The story of Behrouz Boochani is another example of the absurdity and tragedy of the Manus situation. Boochani, an Iranian Kurd journalist, wrote about his everyday life in the camp without a computer. He typed the book on his phone and then shared it with a translator via WhatsApp. He was not allowed to leave the island to accept the prestigious award in Melbourne. In accepting the award via video link on January 31, 2019, he told the BBC: “In some ways I am very happy because we are able to get attention to this plight and you know many people have become aware of this situation, which is great… But on the other side I feel that I don’t have the right to have celebration – because I have many friends here who are suffering in this place. [The] first thing for us is to get freedom and get off from this island and start a new life.”

Why is Australia, founded by those seeking refuge (some convicts and others members of oppressed classes merely trying to survive) been so restrictive in its current refugee policy? Both political parties support tough asylum restrictions. The government argues that in order to protect asylum seekers from making dangerous journeys across oceans, vessels must patrol Australian waters to intercept migrant boats, sending them either back to their country of origin or placing the occupants in camps in Papua New Guinea and Nauru.

The website for the Australian Government’s Operation Sovereign Borders states: “In the five years since the Australian Government established Operation Sovereign Borders, we have successfully stopped the boats and suppressed the people smuggling threat to Australia.  Australian authorities have not only intercepted 33 vessels, returning 827 people to their point of departure but we have worked with our regional partners to disrupt over 70 people smuggling ventures before they left.”

The camps, or detention centers, appear to have become indefinite. Muhamat and Boochani have both been held for over six years. And even if the asylum seekers currently on the islands were processed and found to have sufficient cause to be classified as legal refugees, they would not be allowed to settle in Australia in spite of the fact that Australia is listed 100thon the density/population rating of the world’s 100 most populous countries. (Australia has 3 people per km2 while the first, Bangladash, has 1153 per km2.) There is certainly space out there for more people, even taking into consideration that much of the land has limited “carrying capacity” and is thought to be marginally habitable.
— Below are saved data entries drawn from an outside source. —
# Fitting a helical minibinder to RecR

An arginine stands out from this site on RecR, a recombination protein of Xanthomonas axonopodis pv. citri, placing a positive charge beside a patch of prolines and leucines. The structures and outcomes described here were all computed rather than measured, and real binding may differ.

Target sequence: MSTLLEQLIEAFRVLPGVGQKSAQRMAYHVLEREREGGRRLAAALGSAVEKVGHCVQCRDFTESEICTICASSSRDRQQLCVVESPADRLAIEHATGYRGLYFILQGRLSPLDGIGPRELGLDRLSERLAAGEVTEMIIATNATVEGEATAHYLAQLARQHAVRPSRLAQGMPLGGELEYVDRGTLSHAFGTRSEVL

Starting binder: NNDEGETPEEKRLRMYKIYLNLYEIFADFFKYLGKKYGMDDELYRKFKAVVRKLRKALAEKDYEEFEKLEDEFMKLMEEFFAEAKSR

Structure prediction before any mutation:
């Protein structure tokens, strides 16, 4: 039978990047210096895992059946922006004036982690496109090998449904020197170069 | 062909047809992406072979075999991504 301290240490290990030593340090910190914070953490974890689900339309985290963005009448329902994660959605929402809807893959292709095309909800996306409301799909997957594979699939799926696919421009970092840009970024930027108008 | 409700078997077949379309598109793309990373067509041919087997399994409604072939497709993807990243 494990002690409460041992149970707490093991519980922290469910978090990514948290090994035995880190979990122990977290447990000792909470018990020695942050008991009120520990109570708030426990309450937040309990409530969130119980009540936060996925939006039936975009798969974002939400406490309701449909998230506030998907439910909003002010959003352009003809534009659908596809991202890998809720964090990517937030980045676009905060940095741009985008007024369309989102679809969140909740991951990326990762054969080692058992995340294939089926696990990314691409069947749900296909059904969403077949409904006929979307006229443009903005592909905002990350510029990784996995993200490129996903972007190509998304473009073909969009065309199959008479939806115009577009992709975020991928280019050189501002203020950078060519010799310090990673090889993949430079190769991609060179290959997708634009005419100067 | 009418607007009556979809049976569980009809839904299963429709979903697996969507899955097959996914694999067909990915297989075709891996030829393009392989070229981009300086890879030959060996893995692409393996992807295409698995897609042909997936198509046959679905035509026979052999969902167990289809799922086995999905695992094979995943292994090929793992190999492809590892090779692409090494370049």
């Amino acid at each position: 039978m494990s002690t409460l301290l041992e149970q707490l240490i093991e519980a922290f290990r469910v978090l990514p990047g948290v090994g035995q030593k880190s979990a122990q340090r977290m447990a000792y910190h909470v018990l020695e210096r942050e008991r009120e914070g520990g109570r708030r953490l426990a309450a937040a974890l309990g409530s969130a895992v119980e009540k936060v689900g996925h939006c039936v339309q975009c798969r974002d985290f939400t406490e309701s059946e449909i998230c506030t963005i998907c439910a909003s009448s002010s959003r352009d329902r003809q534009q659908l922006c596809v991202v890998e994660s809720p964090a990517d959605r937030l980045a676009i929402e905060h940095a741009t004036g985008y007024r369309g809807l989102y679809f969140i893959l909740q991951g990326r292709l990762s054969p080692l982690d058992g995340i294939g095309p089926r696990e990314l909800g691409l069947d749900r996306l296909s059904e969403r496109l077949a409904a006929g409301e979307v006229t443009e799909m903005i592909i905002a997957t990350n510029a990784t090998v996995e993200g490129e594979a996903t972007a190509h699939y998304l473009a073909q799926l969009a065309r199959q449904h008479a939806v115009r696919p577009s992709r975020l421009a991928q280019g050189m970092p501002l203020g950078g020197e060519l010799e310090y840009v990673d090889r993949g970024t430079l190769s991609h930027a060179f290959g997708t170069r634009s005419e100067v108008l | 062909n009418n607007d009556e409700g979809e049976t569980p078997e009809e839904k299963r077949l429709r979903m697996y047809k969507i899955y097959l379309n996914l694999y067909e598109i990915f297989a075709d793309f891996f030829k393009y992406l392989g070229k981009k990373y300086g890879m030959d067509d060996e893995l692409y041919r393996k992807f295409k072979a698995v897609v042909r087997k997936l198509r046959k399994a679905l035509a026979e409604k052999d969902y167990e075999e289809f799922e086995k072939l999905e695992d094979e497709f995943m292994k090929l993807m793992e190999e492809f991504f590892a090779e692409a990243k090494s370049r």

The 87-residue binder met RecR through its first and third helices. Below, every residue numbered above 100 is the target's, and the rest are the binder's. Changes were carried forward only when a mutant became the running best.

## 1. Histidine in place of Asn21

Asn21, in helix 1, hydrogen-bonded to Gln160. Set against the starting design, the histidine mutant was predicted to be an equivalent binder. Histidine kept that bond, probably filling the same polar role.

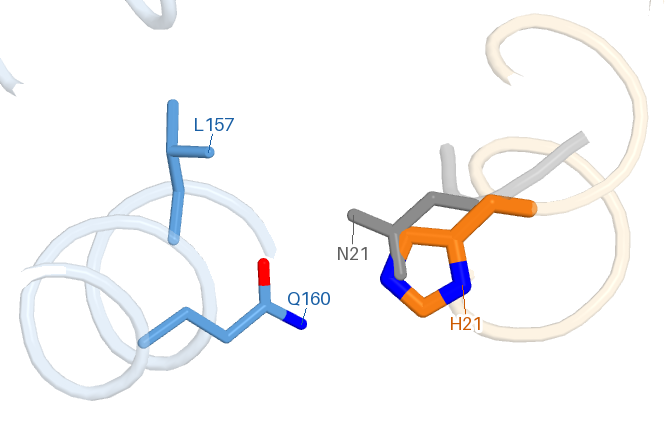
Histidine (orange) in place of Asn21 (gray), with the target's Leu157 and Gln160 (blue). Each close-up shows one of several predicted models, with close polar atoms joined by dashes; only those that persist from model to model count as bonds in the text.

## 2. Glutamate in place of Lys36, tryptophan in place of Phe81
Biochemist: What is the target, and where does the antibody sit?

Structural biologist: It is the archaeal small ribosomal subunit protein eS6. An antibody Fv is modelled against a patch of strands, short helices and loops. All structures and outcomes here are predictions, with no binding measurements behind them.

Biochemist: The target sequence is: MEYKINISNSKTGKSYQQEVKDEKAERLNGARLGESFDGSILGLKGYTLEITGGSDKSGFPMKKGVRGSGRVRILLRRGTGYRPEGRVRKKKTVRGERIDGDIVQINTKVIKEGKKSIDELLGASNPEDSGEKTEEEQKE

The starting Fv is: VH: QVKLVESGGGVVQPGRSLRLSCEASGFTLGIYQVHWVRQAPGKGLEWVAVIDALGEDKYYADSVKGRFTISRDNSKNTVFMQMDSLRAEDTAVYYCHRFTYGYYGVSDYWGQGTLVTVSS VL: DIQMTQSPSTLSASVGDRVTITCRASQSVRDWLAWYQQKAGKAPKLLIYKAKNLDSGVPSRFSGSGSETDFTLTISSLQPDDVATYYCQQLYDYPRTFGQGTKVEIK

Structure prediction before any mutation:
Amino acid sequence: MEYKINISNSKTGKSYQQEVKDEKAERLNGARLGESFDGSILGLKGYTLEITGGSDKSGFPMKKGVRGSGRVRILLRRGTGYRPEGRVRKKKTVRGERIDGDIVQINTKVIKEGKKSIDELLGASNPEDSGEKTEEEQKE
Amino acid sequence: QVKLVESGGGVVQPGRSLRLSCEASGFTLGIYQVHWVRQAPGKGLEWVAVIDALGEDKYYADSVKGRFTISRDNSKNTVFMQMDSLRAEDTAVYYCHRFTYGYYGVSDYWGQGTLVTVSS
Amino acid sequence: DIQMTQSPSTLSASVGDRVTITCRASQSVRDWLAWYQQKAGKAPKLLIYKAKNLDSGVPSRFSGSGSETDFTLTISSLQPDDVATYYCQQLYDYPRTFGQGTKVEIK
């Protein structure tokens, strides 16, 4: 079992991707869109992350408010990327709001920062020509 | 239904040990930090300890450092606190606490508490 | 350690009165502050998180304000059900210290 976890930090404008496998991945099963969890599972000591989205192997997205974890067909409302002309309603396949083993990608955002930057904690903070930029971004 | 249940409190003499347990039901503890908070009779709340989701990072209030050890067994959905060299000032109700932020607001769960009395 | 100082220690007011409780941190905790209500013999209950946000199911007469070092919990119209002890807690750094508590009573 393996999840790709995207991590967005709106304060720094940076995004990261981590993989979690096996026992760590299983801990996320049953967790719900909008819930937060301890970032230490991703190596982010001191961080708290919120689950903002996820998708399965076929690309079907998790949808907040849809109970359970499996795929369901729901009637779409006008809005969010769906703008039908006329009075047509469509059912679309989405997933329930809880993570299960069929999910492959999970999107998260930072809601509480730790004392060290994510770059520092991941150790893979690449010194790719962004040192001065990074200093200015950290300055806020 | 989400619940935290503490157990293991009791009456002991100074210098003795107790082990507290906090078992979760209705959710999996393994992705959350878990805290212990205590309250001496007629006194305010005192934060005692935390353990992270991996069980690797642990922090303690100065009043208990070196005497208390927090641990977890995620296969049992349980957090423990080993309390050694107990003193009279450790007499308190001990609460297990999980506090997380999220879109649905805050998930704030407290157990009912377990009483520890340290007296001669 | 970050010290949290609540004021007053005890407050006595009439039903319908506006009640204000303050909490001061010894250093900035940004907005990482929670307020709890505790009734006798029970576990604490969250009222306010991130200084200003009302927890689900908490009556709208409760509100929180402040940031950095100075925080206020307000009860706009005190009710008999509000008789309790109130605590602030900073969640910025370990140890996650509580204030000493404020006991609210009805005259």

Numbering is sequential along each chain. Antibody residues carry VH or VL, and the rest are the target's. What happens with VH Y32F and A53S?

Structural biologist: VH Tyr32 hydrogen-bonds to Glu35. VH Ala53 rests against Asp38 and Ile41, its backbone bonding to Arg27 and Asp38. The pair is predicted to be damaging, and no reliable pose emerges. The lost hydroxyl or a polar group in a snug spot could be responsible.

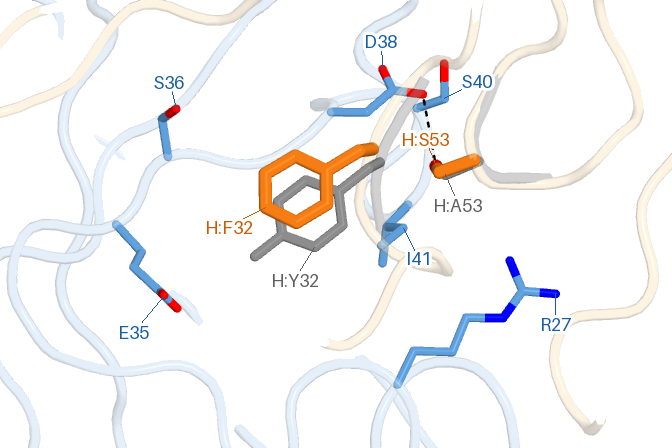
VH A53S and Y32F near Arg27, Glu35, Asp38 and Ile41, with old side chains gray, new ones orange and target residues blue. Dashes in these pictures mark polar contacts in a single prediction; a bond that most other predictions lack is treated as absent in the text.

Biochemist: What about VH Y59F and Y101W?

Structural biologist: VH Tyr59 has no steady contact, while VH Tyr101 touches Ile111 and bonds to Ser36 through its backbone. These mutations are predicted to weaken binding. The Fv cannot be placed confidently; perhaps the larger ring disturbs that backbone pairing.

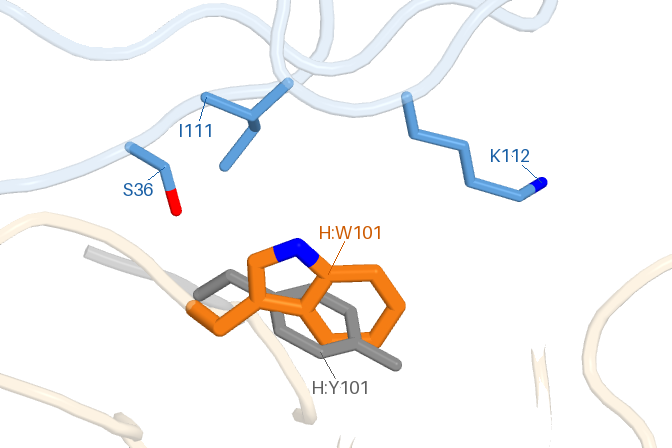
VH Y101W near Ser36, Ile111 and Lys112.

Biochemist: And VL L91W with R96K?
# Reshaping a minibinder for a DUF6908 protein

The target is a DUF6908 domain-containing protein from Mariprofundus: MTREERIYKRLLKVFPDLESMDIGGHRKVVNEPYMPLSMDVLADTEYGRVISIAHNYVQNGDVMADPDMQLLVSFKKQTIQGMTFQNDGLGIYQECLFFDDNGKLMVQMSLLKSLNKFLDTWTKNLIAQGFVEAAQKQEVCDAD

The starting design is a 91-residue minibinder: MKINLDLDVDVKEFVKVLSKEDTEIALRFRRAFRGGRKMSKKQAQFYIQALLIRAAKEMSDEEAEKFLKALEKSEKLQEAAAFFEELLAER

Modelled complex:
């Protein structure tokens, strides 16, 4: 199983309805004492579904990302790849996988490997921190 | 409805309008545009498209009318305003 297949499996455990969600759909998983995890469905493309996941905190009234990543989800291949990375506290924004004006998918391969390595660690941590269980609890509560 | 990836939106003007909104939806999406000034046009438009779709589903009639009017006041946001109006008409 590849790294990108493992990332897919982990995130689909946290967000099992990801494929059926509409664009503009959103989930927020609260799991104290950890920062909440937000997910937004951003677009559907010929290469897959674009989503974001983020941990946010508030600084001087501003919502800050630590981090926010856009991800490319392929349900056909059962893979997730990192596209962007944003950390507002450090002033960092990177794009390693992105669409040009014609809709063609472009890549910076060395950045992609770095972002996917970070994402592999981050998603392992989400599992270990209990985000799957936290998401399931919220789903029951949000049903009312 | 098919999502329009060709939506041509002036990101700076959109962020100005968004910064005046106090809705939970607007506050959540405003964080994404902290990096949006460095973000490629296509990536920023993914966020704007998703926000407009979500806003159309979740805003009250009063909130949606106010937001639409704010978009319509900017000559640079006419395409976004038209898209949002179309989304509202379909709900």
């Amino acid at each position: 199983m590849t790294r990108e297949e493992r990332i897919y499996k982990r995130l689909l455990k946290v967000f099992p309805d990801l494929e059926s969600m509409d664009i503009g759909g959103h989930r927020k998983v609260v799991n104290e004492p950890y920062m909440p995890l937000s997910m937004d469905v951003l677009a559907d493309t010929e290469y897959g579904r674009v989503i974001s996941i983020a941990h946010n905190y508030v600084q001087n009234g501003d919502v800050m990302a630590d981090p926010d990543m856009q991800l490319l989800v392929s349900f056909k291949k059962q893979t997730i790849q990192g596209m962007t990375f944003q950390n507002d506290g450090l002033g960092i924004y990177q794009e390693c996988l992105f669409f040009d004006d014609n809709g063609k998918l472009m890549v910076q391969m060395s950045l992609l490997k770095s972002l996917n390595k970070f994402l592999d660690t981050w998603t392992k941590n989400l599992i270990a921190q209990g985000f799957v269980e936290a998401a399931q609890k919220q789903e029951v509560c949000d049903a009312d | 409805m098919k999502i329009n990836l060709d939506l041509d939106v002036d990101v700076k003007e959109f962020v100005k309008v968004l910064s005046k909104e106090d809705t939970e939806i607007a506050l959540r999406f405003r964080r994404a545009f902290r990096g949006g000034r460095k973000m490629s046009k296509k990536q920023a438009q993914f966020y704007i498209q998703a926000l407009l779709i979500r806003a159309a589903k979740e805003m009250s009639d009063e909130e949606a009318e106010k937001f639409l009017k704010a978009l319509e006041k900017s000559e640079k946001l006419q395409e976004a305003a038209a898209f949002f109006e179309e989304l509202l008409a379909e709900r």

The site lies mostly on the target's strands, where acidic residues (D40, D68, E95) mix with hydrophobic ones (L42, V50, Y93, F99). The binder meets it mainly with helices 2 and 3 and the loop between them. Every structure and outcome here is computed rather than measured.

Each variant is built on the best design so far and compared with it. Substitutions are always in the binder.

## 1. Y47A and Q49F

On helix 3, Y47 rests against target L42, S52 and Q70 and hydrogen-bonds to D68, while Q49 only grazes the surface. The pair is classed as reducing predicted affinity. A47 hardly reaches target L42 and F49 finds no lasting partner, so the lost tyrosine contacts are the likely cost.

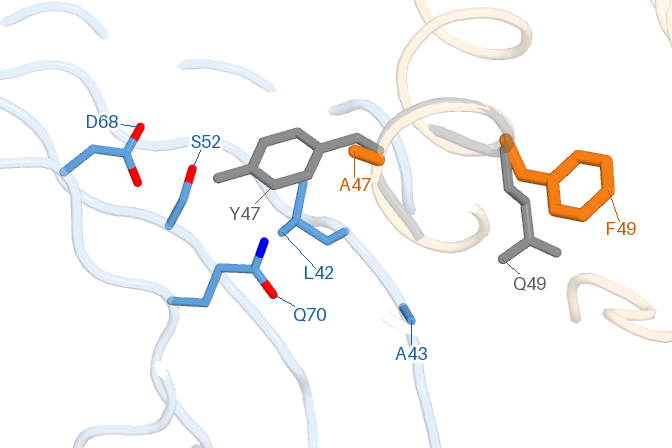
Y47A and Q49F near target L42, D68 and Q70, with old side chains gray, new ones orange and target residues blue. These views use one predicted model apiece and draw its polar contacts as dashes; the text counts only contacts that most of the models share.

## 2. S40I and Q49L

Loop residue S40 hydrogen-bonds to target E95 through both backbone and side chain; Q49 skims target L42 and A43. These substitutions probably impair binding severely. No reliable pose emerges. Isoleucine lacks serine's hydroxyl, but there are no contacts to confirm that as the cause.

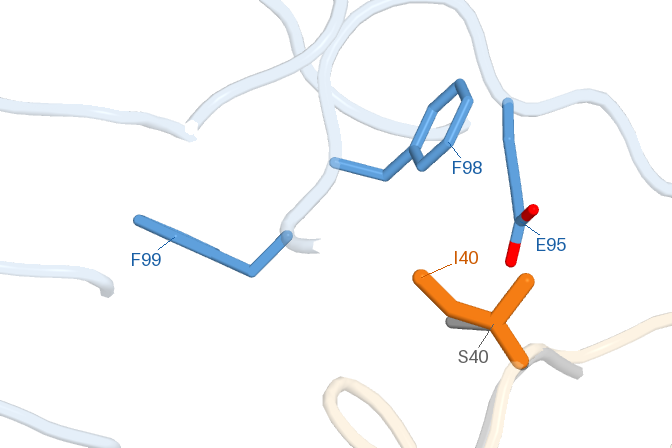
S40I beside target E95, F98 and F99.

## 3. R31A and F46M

Abdul Aziz Muhamat’s and Behrouz Boochani’s prizes will not guarantee freedom for those interned on Manus and Nauru. “We are hopeless and powerless,” Muhamat said in Geneva. “They have stolen our dreams. Many among us have lost their minds. Since I have been on Manus, I have seen with my own eyes over 600 suicide attempts.” There are over 1000 asylum seekers and refugees on the islands. Positively, the Australian parliament recently passed a bill that will enable easier medical transfers of sick refugees from Manus and Nauru to Australia.

Boochani said by video link: “With humility, I would like to say that this award is a victory. It is a victory not only for us, but for literature and art and above all, it is a victory for humanity. A victory for human beings, for human dignity. A victory against a system that has never recognised us as human beings. It is a victory against a system that has reduced us to numbers. This is a beautiful moment. Let us all rejoice tonight in the power of literature,” he said.

And there is some reason to rejoice at the power of the human spirit of Abdul Aziz Muhamat and Behrouz Boochani in the face of such degrading conditions. But, over one thousand detainees still remain on the islands.

Daniel Warner is the author of An Ethic of Responsibility in International Relations. (Lynne Rienner). He lives in Geneva.